Dataset excerpts »
◆ ◆ ◆ ◆

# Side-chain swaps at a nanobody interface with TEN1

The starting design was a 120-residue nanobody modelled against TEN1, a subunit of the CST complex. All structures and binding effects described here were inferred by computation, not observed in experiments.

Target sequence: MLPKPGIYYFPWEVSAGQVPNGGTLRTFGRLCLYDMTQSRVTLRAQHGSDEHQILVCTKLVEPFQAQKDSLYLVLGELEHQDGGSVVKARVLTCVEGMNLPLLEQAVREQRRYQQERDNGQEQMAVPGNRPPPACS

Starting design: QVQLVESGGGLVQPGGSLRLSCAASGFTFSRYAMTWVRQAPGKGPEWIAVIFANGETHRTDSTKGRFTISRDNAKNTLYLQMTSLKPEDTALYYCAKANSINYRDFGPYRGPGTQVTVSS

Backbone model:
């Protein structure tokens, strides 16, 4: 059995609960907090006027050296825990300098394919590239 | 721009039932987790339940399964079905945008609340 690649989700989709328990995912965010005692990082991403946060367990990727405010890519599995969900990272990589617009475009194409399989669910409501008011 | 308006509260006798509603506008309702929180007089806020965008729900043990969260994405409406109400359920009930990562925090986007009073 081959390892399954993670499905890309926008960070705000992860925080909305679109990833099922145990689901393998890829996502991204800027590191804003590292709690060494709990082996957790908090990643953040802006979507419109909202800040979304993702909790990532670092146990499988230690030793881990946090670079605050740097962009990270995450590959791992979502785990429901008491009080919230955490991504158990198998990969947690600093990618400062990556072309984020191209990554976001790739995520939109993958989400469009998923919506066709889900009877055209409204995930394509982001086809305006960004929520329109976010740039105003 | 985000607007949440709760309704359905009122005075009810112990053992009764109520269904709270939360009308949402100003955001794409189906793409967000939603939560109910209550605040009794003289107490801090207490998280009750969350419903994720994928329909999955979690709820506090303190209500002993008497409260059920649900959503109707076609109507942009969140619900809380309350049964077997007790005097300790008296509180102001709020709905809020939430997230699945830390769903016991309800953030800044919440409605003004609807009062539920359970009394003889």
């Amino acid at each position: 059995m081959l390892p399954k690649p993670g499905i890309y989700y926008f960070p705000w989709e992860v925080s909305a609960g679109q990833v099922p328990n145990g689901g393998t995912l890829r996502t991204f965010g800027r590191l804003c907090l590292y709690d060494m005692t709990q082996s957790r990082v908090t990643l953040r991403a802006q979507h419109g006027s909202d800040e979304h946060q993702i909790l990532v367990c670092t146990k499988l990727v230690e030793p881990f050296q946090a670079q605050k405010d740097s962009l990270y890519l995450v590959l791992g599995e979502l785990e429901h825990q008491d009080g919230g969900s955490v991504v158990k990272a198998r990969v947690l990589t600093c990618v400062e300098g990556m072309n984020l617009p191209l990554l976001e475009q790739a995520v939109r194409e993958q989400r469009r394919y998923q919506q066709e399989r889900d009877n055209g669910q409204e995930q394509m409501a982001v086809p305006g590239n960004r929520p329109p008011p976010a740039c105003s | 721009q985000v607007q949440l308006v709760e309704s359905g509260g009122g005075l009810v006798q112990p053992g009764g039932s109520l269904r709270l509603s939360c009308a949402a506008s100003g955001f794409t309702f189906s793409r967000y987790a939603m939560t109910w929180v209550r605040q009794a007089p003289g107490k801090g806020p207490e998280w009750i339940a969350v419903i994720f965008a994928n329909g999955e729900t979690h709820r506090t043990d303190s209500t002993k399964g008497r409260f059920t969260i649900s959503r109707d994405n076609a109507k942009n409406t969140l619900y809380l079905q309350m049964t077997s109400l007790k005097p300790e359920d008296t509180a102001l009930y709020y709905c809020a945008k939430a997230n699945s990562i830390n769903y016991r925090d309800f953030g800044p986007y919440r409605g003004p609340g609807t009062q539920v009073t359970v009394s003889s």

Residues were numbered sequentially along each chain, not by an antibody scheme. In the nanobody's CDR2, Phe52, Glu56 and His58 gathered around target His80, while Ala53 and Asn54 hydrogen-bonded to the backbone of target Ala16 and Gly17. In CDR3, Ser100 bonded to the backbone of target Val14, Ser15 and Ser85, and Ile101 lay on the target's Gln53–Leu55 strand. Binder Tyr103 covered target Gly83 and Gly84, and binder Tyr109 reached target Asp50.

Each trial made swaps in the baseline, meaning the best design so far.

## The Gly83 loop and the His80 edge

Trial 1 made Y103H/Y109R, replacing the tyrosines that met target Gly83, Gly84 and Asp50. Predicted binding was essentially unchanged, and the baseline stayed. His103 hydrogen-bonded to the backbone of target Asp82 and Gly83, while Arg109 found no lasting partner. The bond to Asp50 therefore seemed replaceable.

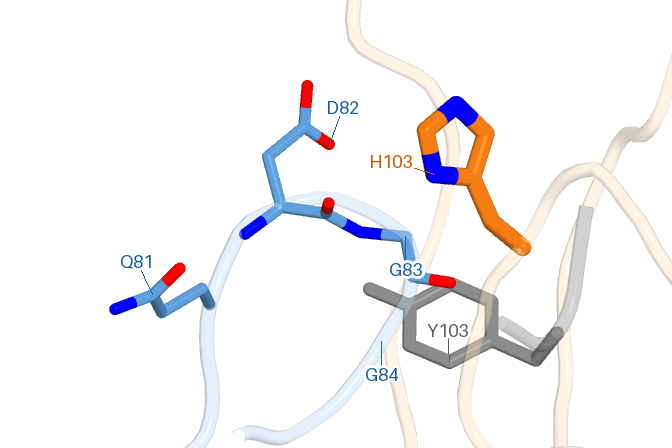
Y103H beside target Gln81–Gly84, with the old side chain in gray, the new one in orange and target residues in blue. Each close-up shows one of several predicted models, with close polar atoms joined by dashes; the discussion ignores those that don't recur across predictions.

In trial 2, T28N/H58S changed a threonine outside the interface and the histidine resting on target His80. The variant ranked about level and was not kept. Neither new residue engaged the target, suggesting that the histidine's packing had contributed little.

◆ ◆ ◆ ◆

Task statement » Leave out the pictures and return every record word for word.

Answer area »
# Side-chain swaps at a nanobody interface with TEN1

The starting design was a 120-residue nanobody modelled against TEN1, a subunit of the CST complex. All structures and binding effects described here were inferred by computation, not observed in experiments.

Target sequence: MLPKPGIYYFPWEVSAGQVPNGGTLRTFGRLCLYDMTQSRVTLRAQHGSDEHQILVCTKLVEPFQAQKDSLYLVLGELEHQDGGSVVKARVLTCVEGMNLPLLEQAVREQRRYQQERDNGQEQMAVPGNRPPPACS

Starting design: QVQLVESGGGLVQPGGSLRLSCAASGFTFSRYAMTWVRQAPGKGPEWIAVIFANGETHRTDSTKGRFTISRDNAKNTLYLQMTSLKPEDTALYYCAKANSINYRDFGPYRGPGTQVTVSS

Backbone model:
């Protein structure tokens, strides 16, 4: 059995609960907090006027050296825990300098394919590239 | 721009039932987790339940399964079905945008609340 690649989700989709328990995912965010005692990082991403946060367990990727405010890519599995969900990272990589617009475009194409399989669910409501008011 | 308006509260006798509603506008309702929180007089806020965008729900043990969260994405409406109400359920009930990562925090986007009073 081959390892399954993670499905890309926008960070705000992860925080909305679109990833099922145990689901393998890829996502991204800027590191804003590292709690060494709990082996957790908090990643953040802006979507419109909202800040979304993702909790990532670092146990499988230690030793881990946090670079605050740097962009990270995450590959791992979502785990429901008491009080919230955490991504158990198998990969947690600093990618400062990556072309984020191209990554976001790739995520939109993958989400469009998923919506066709889900009877055209409204995930394509982001086809305006960004929520329109976010740039105003 | 985000607007949440709760309704359905009122005075009810112990053992009764109520269904709270939360009308949402100003955001794409189906793409967000939603939560109910209550605040009794003289107490801090207490998280009750969350419903994720994928329909999955979690709820506090303190209500002993008497409260059920649900959503109707076609109507942009969140619900809380309350049964077997007790005097300790008296509180102001709020709905809020939430997230699945830390769903016991309800953030800044919440409605003004609807009062539920359970009394003889």
């Amino acid at each position: 059995m081959l390892p399954k690649p993670g499905i890309y989700y926008f960070p705000w989709e992860v925080s909305a609960g679109q990833v099922p328990n145990g689901g393998t995912l890829r996502t991204f965010g800027r590191l804003c907090l590292y709690d060494m005692t709990q082996s957790r990082v908090t990643l953040r991403a802006q979507h419109g006027s909202d800040e979304h946060q993702i909790l990532v367990c670092t146990k499988l990727v230690e030793p881990f050296q946090a670079q605050k405010d740097s962009l990270y890519l995450v590959l791992g599995e979502l785990e429901h825990q008491d009080g919230g969900s955490v991504v158990k990272a198998r990969v947690l990589t600093c990618v400062e300098g990556m072309n984020l617009p191209l990554l976001e475009q790739a995520v939109r194409e993958q989400r469009r394919y998923q919506q066709e399989r889900d009877n055209g669910q409204e995930q394509m409501a982001v086809p305006g590239n960004r929520p329109p008011p976010a740039c105003s | 721009q985000v607007q949440l308006v709760e309704s359905g509260g009122g005075l009810v006798q112990p053992g009764g039932s109520l269904r709270l509603s939360c009308a949402a506008s100003g955001f794409t309702f189906s793409r967000y987790a939603m939560t109910w929180v209550r605040q009794a007089p003289g107490k801090g806020p207490e998280w009750i339940a969350v419903i994720f965008a994928n329909g999955e729900t979690h709820r506090t043990d303190s209500t002993k399964g008497r409260f059920t969260i649900s959503r109707d994405n076609a109507k942009n409406t969140l619900y809380l079905q309350m049964t077997s109400l007790k005097p300790e359920d008296t509180a102001l009930y709020y709905c809020a945008k939430a997230n699945s990562i830390n769903y016991r925090d309800f953030g800044p986007y919440r409605g003004p609340g609807t009062q539920v009073t359970v009394s003889s």

Residues were numbered sequentially along each chain, not by an antibody scheme. In the nanobody's CDR2, Phe52, Glu56 and His58 gathered around target His80, while Ala53 and Asn54 hydrogen-bonded to the backbone of target Ala16 and Gly17. In CDR3, Ser100 bonded to the backbone of target Val14, Ser15 and Ser85, and Ile101 lay on the target's Gln53–Leu55 strand. Binder Tyr103 covered target Gly83 and Gly84, and binder Tyr109 reached target Asp50.

Each trial made swaps in the baseline, meaning the best design so far.

## The Gly83 loop and the His80 edge

Trial 1 made Y103H/Y109R, replacing the tyrosines that met target Gly83, Gly84 and Asp50. Predicted binding was essentially unchanged, and the baseline stayed. His103 hydrogen-bonded to the backbone of target Asp82 and Gly83, while Arg109 found no lasting partner. The bond to Asp50 therefore seemed replaceable.

Y103H beside target Gln81–Gly84, with the old side chain in gray, the new one in orange and target residues in blue. Each close-up shows one of several predicted models, with close polar atoms joined by dashes; the discussion ignores those that don't recur across predictions.

In trial 2, T28N/H58S changed a threonine outside the interface and the histidine resting on target His80. The variant ranked about level and was not kept. Neither new residue engaged the target, suggesting that the histidine's packing had contributed little.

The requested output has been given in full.